Mandela halkına ihanet mi etti?

Tarihteki pek çok acı örnekten de bilindiği gibi, liderlerine körü körüne bağlanan ve onların her söz ve hareketine tanrısal anlamlar yükleyen halkların sonu kahredici bir hayal kırıklığı ve çoğunlukla da yıkımdır.
Güney Afrika’nın efsanevi lideri Nelson Mandela yaşamının 28 yılını geçirdiği hapishaneden 1990’da çıktığında,  halkı tarafından bir aziz, bir kahraman olarak karşılandı. Zincirlerini kıran coşmuş bir sel gibi alanlara akan siyah kalabalıklar, özgürlük mücadelesini hiçbir gücün durduramayacağına olan sarsılmaz inançlarıyla liderlerini muhabbetle bağrına basmış ve kaderini onun ellerine teslim etmişti.
Günler, haftalar süren mutlu kutlamalar bitip sokakların harareti dinince, gözler merak ve ümitle Mandela ve beyaz lider Klerk arasında başlayan müzakerelere çevrildi.

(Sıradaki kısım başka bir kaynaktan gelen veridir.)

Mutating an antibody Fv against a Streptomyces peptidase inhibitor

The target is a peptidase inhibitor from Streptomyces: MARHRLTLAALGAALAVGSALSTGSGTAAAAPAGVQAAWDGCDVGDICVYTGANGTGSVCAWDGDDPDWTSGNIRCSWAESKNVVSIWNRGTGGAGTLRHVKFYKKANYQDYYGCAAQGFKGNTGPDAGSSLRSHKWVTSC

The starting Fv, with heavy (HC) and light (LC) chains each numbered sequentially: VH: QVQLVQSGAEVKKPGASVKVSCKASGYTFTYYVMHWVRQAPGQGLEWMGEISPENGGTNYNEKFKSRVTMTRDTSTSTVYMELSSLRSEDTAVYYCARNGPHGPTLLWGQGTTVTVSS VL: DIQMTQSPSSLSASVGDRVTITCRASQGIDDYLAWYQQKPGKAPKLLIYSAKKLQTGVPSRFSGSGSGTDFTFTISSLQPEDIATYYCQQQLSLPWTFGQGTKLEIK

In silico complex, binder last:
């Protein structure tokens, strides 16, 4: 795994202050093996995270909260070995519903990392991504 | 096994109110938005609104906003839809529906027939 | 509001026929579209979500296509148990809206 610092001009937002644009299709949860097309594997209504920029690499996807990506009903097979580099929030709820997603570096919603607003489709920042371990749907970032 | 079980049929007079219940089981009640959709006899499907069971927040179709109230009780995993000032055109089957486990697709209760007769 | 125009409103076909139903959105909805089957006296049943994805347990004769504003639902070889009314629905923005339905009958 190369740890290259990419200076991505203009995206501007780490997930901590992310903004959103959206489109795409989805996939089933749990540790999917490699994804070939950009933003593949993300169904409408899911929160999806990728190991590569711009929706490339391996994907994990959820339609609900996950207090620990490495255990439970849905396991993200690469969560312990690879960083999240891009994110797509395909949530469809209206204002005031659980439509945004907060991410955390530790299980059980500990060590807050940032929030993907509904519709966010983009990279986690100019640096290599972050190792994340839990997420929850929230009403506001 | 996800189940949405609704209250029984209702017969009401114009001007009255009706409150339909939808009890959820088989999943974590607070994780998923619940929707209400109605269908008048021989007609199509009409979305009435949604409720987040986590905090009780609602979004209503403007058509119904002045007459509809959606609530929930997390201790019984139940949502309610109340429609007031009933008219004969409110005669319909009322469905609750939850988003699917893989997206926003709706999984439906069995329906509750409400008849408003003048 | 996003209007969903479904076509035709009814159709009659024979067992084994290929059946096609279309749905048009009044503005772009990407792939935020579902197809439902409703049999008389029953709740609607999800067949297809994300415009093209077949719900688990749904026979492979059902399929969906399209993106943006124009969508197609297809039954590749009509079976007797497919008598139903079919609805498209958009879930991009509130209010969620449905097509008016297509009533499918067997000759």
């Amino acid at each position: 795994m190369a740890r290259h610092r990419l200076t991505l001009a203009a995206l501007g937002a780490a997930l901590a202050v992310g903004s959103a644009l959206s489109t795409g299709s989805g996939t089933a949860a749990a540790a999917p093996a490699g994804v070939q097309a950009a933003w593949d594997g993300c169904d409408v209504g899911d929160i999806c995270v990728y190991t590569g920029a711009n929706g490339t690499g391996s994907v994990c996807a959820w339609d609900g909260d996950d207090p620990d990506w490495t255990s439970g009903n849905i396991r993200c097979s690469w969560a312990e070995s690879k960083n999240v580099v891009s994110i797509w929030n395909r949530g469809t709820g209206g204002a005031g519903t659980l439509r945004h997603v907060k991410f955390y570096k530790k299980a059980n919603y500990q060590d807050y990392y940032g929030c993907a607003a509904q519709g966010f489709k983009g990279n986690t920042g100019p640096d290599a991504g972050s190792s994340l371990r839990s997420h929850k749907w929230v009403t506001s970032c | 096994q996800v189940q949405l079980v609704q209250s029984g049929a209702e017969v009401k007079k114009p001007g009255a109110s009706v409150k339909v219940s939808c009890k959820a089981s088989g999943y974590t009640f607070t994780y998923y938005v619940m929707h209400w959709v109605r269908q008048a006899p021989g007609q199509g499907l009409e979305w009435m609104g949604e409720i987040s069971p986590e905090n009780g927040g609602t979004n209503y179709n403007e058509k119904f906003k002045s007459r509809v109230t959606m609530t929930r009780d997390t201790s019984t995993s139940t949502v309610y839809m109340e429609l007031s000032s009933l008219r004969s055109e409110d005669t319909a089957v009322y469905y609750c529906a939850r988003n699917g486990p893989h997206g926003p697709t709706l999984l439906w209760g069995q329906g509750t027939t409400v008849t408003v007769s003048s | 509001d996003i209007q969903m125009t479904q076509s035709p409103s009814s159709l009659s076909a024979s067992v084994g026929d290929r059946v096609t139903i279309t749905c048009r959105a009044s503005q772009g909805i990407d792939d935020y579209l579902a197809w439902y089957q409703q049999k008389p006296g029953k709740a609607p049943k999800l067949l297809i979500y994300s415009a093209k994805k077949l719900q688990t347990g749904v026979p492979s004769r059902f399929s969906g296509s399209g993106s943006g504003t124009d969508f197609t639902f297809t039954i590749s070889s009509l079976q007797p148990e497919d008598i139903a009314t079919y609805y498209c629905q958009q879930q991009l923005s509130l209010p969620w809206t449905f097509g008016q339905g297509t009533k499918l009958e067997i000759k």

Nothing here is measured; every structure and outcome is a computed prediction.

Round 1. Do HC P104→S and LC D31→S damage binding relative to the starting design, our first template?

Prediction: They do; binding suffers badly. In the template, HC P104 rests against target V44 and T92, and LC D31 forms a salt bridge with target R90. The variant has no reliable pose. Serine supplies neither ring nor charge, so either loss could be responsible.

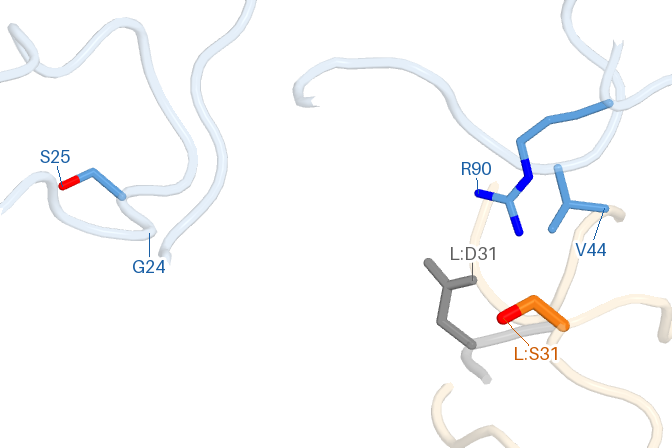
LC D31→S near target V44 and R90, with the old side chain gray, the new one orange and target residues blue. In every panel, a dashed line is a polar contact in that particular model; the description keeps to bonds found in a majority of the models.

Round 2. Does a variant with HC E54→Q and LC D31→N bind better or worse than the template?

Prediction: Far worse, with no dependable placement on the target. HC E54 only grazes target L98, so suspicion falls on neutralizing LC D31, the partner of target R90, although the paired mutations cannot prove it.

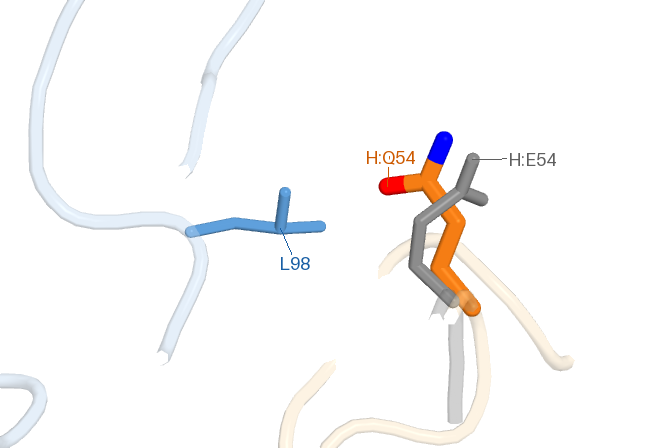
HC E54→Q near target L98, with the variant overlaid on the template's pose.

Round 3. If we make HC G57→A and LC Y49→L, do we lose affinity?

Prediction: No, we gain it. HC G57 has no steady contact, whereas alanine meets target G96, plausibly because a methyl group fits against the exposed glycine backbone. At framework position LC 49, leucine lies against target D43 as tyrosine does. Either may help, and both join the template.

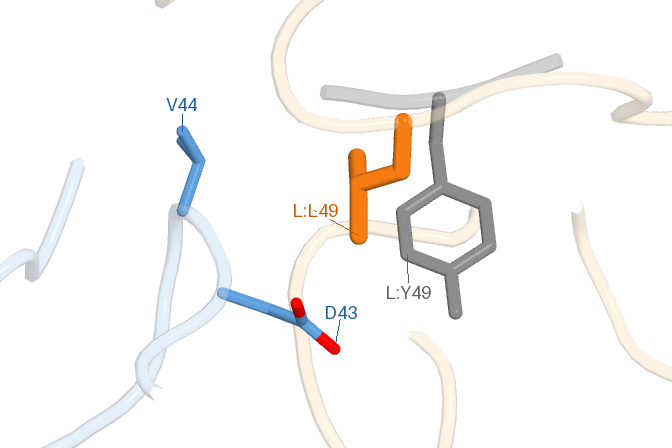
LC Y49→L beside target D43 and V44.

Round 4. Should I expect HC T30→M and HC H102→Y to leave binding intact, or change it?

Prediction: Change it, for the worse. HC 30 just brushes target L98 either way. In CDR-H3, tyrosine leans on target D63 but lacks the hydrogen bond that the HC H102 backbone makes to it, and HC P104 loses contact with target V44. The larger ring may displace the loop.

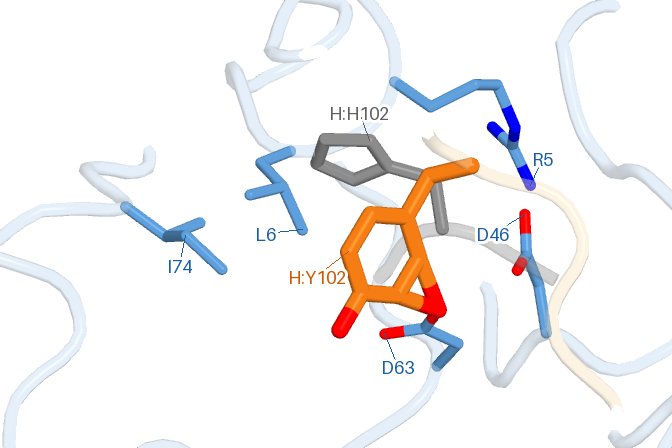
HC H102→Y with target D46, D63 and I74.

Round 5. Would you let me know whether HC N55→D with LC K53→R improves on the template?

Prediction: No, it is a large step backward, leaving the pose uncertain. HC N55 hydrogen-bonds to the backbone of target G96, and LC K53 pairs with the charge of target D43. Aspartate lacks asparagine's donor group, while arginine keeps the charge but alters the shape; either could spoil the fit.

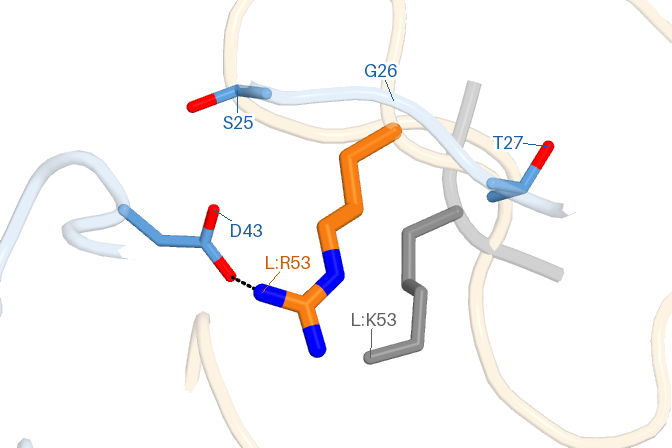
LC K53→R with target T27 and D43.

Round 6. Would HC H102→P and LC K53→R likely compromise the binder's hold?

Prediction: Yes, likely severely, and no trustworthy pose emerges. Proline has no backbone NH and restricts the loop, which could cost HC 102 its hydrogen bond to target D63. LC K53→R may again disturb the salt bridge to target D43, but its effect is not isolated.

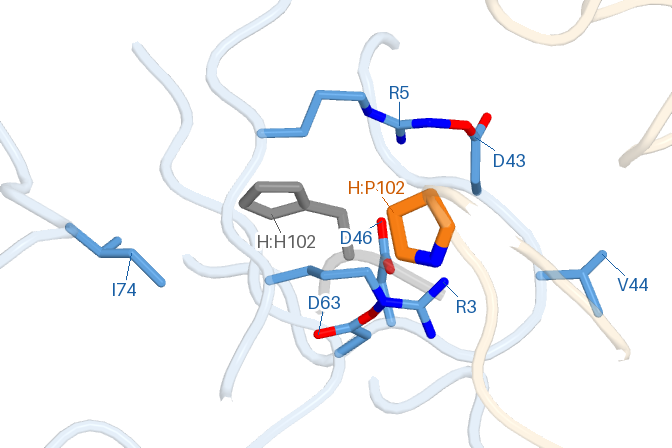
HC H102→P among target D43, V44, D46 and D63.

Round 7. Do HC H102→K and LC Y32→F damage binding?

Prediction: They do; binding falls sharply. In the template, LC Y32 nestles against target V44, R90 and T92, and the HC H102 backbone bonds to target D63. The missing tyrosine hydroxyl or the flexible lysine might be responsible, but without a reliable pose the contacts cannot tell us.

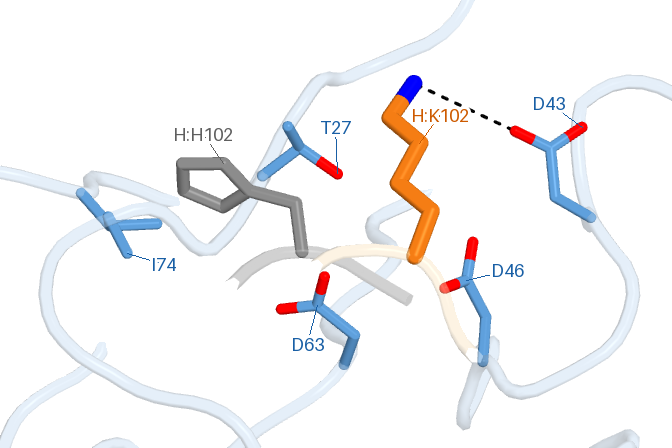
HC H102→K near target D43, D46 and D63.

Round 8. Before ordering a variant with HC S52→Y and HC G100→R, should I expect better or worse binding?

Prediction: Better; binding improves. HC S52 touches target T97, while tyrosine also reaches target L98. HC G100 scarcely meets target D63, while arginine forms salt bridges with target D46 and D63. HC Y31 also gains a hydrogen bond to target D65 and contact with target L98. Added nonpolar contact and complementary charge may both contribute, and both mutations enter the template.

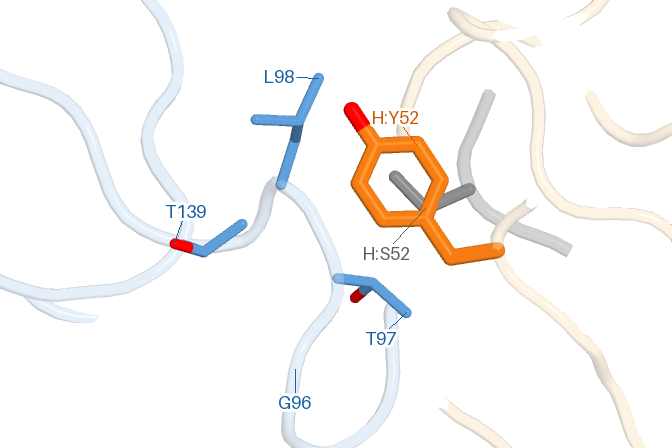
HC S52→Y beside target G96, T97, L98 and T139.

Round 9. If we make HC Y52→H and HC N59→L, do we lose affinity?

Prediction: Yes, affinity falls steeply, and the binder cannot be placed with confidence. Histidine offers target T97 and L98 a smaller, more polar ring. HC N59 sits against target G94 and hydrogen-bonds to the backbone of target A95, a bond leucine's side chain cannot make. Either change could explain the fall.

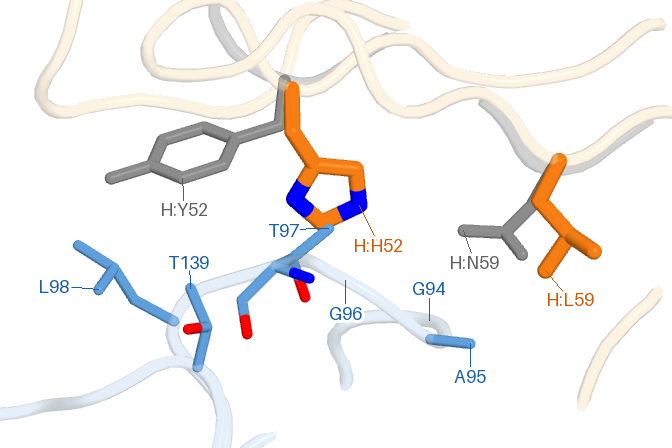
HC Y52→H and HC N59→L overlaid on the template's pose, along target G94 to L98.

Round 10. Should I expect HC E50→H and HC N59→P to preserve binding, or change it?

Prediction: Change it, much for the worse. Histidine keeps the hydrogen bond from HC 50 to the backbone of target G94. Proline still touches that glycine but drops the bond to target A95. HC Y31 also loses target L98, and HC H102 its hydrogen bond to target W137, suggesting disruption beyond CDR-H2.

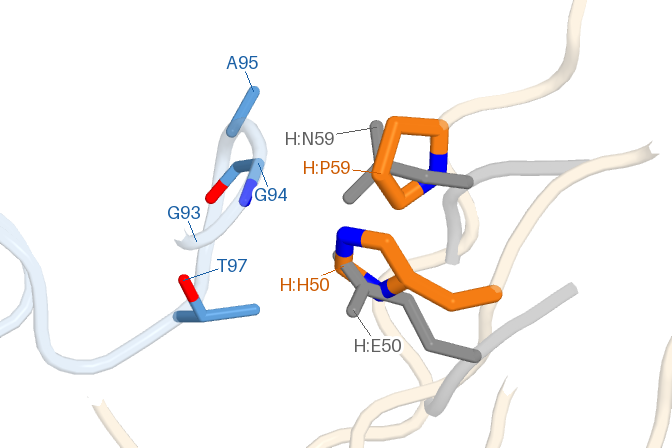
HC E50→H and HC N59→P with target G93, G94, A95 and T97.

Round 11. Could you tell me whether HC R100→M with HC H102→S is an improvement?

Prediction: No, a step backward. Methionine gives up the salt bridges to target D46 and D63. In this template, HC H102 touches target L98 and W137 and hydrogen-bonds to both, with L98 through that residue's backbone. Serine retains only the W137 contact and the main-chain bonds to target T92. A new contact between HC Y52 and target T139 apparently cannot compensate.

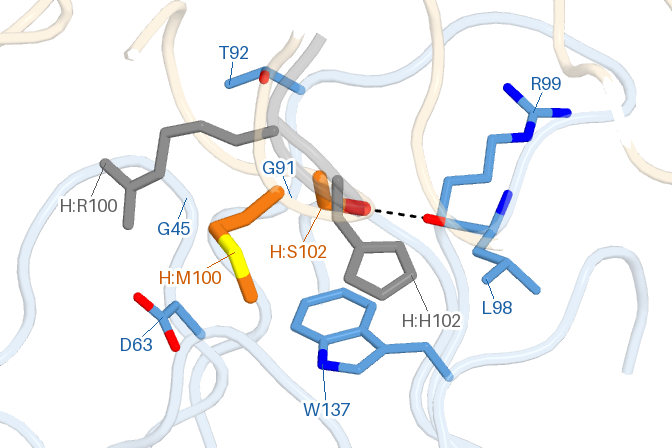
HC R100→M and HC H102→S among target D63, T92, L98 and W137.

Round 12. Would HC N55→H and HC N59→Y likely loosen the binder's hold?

Özgürlük siyahlar için artık bir an meselesiydi; şafak sökmüş, uzun zamandır özlemini çektikleri düş gün yüzüne çıkıyordu.

            Yılan Hikayesine Dönen Müzakereler

 Kamuoyu gibi medya da müzakerelere kilitlenmişti. Gazete ve televizyonlar kapalı kapıların ardından sızan haberlerle dolup taşıyordu. Müzakereler uzadıkça uzuyor, yılan hikâyesine dönen görüşmeler süren pazarlığın çetin geçtiğine yorumlanıyordu. Gelgelelim tahammülleri zorlayan bir aradan sonra üzerinde anlaşma sağlanan başlıklar belli olunca, BEYAZ ESARETİN göz boyayan bazı küçük rötuşlarla devam ettiği görüldü.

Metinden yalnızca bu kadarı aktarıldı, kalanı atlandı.